A garganta arranha. Sede e choro. Levanta-se e vai até a mesa perto da porta, enche o pequeno copo de sakê e toma de uma vez. Desiste do copo e entorna a garrafa. Poucos goles até sentir uma mão em sua cintura. A outra envolve a sua e tira o liquido do contato com a boca, pondo a garrafa sobre a mesa. As costas aquecem-se; é envolvida num abraço. Um sussurro em seu ouvido:
-Seu coração é inalcansável.
-E o seu inexistente.
-Me pergunto se fui eu quem a matou.
-Você apenas encontrou-me em estado de putrefação, agora já não existo.
-Gostaria de ter vindo primeiro.
-Eu não estaria aqui. Ele teve que fazer.
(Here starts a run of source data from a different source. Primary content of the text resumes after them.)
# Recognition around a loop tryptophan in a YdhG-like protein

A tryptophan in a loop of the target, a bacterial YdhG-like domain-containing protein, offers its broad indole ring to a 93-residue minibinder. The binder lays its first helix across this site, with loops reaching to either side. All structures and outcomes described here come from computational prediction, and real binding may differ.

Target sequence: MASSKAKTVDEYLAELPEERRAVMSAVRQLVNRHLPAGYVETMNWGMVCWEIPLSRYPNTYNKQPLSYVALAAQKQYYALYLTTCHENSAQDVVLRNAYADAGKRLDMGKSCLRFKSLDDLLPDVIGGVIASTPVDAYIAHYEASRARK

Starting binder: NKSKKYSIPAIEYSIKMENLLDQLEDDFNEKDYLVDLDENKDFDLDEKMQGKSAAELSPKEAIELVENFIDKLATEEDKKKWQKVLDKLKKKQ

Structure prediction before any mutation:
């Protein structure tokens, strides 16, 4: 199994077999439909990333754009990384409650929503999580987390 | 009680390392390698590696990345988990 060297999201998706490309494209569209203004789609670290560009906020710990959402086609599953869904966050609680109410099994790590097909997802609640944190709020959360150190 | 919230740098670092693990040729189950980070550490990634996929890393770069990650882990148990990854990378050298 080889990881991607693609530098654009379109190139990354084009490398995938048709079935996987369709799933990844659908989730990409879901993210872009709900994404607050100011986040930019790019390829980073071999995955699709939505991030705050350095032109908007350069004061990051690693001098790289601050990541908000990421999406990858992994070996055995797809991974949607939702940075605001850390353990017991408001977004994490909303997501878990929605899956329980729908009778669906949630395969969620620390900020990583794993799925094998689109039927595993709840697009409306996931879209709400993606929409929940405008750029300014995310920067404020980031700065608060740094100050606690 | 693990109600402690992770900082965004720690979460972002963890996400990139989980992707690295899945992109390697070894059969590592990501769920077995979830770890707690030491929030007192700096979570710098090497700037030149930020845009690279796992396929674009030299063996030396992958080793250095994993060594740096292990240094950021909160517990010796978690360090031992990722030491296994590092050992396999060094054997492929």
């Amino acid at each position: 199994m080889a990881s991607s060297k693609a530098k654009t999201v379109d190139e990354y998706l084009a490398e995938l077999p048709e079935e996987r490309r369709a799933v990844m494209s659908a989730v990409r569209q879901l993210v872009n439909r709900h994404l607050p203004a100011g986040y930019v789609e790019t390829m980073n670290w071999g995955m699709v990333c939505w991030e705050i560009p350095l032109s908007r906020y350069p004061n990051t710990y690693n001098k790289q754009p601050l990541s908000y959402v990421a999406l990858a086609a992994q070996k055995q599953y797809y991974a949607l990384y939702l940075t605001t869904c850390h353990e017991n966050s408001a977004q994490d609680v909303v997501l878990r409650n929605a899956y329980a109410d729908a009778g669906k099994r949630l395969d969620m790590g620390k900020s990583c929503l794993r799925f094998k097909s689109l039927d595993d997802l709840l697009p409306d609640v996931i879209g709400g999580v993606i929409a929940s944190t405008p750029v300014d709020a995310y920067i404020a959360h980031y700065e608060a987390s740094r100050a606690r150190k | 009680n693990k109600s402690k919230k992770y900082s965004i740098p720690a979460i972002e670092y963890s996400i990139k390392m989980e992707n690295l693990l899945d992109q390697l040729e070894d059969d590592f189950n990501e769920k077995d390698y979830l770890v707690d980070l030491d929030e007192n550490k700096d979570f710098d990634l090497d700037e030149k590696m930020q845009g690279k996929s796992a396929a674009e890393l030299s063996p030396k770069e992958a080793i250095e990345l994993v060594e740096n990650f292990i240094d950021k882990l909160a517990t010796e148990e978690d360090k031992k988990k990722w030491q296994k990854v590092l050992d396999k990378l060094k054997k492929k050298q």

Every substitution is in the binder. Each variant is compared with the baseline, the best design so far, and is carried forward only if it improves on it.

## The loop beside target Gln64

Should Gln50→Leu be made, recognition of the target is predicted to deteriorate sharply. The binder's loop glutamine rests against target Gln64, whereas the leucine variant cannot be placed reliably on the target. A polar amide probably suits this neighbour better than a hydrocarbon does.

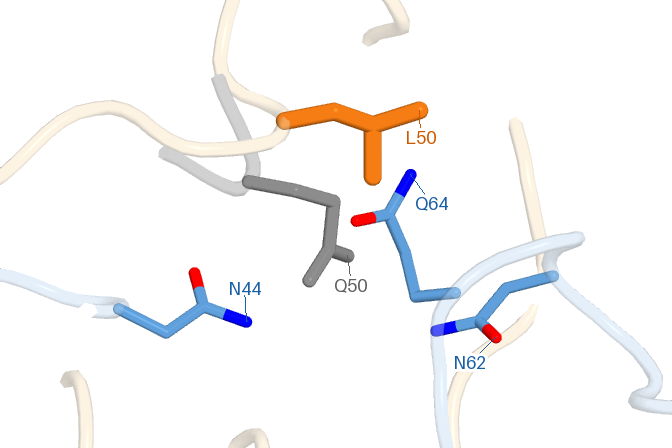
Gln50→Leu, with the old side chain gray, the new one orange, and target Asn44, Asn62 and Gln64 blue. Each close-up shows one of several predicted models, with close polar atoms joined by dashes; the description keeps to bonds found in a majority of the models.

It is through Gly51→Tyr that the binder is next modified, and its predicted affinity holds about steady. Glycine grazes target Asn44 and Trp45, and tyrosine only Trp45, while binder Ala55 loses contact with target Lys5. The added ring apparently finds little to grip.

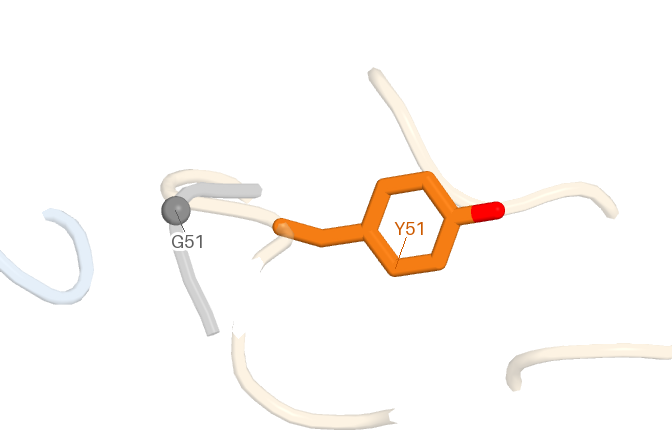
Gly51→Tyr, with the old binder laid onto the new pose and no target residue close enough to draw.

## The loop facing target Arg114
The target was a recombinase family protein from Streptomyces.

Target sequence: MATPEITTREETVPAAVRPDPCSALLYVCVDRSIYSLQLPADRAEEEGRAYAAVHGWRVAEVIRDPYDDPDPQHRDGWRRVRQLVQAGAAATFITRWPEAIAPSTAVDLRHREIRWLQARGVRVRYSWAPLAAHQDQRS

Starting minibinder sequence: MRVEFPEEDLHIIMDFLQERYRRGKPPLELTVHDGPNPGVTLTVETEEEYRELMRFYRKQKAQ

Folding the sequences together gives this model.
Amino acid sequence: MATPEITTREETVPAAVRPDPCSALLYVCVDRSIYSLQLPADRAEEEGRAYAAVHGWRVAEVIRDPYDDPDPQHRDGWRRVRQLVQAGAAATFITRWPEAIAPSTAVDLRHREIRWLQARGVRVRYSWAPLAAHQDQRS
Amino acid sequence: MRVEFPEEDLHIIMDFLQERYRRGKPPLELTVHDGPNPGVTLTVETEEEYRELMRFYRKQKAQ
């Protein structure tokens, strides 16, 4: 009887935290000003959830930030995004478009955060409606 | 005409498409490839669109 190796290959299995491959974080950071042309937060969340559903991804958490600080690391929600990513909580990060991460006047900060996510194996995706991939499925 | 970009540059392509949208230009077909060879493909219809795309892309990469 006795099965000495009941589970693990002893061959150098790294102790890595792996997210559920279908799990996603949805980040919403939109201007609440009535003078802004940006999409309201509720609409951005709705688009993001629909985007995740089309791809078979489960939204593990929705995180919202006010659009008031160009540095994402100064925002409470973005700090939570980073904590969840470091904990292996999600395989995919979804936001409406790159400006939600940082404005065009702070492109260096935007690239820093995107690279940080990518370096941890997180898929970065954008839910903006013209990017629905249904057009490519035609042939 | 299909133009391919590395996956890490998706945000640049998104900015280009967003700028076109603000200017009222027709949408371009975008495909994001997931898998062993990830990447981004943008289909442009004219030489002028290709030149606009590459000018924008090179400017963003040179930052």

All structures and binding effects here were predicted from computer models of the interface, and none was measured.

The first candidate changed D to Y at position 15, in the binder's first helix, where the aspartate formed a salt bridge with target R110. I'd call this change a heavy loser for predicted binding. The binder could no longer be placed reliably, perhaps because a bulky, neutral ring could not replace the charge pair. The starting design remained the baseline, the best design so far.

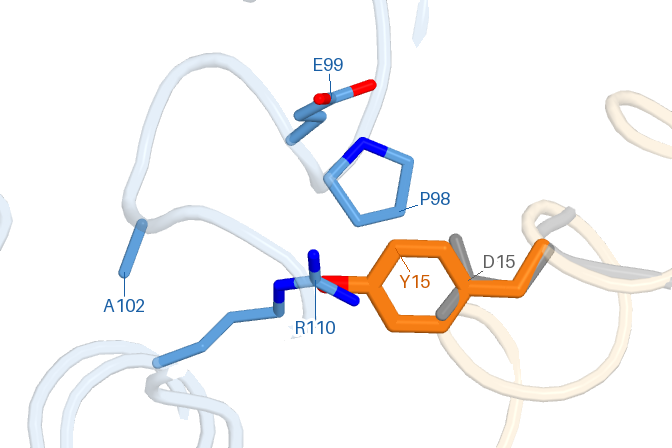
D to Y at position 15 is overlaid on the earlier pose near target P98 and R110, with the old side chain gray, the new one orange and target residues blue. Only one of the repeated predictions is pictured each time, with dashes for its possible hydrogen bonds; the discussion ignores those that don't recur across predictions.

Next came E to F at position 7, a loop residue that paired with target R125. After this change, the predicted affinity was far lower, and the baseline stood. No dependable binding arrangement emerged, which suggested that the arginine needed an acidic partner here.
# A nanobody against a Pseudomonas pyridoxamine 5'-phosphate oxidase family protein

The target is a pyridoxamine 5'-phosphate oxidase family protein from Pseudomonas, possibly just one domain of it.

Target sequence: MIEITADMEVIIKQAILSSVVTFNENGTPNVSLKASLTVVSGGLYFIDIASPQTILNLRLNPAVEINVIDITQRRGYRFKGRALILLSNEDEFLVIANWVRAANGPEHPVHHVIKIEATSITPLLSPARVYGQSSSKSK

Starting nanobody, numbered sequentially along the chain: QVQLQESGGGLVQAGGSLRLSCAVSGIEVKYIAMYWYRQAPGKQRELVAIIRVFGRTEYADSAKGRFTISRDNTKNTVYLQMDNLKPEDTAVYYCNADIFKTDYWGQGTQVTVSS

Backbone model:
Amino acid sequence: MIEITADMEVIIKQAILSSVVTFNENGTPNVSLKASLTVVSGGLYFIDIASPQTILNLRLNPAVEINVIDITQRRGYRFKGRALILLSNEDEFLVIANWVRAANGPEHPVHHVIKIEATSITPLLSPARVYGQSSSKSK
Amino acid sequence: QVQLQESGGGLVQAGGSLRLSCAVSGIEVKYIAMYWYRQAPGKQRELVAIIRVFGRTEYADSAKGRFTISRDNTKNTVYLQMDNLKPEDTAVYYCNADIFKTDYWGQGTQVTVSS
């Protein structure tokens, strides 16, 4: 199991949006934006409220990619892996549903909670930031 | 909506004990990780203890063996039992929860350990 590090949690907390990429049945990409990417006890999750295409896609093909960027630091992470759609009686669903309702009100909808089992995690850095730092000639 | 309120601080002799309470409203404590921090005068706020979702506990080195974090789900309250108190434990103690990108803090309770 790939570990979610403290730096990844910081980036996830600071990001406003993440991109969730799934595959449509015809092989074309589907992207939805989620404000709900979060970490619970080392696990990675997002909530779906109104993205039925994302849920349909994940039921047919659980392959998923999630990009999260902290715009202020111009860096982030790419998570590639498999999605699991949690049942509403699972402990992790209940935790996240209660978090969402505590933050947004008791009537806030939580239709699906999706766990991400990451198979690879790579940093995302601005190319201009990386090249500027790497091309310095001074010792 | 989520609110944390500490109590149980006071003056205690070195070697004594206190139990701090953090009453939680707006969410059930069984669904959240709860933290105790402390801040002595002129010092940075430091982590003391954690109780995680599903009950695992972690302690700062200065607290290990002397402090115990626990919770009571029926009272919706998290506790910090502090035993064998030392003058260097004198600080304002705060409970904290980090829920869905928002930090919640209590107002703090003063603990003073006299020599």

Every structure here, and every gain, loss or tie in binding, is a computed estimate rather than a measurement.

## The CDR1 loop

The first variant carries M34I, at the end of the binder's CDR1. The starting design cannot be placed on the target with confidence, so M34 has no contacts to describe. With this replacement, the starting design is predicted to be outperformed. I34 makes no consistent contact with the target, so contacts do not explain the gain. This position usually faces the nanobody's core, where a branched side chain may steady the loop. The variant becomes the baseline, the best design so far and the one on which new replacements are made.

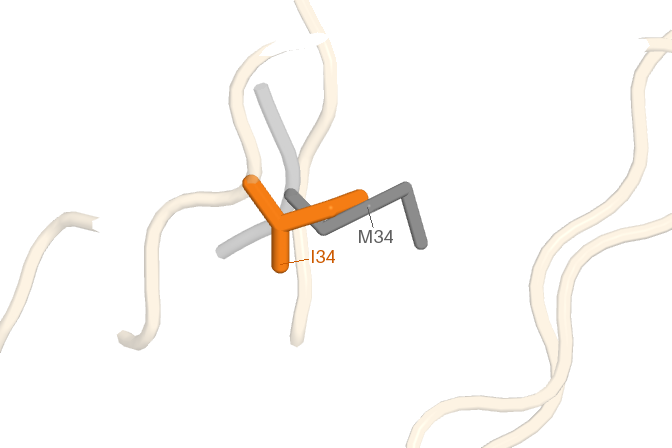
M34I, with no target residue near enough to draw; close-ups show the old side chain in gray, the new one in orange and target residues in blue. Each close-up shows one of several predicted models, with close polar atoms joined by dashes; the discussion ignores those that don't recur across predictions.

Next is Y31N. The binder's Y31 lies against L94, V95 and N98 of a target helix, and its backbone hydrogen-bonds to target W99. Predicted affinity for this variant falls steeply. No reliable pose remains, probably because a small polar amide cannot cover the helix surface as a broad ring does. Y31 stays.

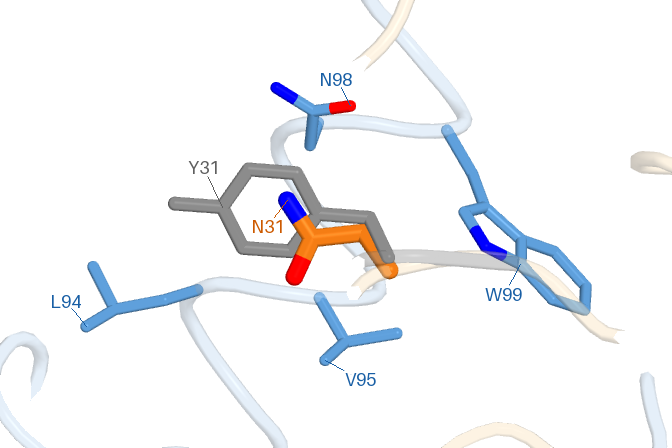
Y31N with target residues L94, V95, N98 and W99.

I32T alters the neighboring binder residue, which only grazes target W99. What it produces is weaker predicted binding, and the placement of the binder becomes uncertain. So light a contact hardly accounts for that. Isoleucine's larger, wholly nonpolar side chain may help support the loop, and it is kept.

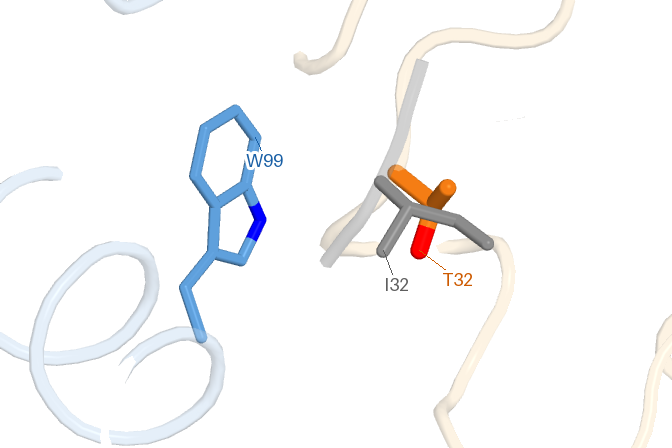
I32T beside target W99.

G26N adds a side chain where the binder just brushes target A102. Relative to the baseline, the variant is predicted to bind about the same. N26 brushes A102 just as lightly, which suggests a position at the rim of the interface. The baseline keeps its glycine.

-Preferiria você viva à comigo.
-Então sente amor a mim?
-Talvez o seja.
-Comigo não.
-Eu sei.
As lágrimas que achava ter perdido desabrocharam e cariram sobre as mãos dele. Gostaria de correspondê-lo, mas seu coração despedaçado desaprendera a amar... E ele sabe. Por que dizer esse tipo de coisa que só irá feri-la ainda mais? Se preferia ela viva por que ao menos não evitar machuca-la? Provavelmente porque ela o fere não correspondendo-o... Pode ser que somente machucados permaneçam juntos. Sente ele apertando-a com mais força contra si.
-Essas lágrimas que são por você... Desgosto.
-Também não gosto.
Ele se curva e começar a beijar-lhe o pescoço. As lágrima cessam. Ela os põe de frente. Irão se machucar um pouco mais.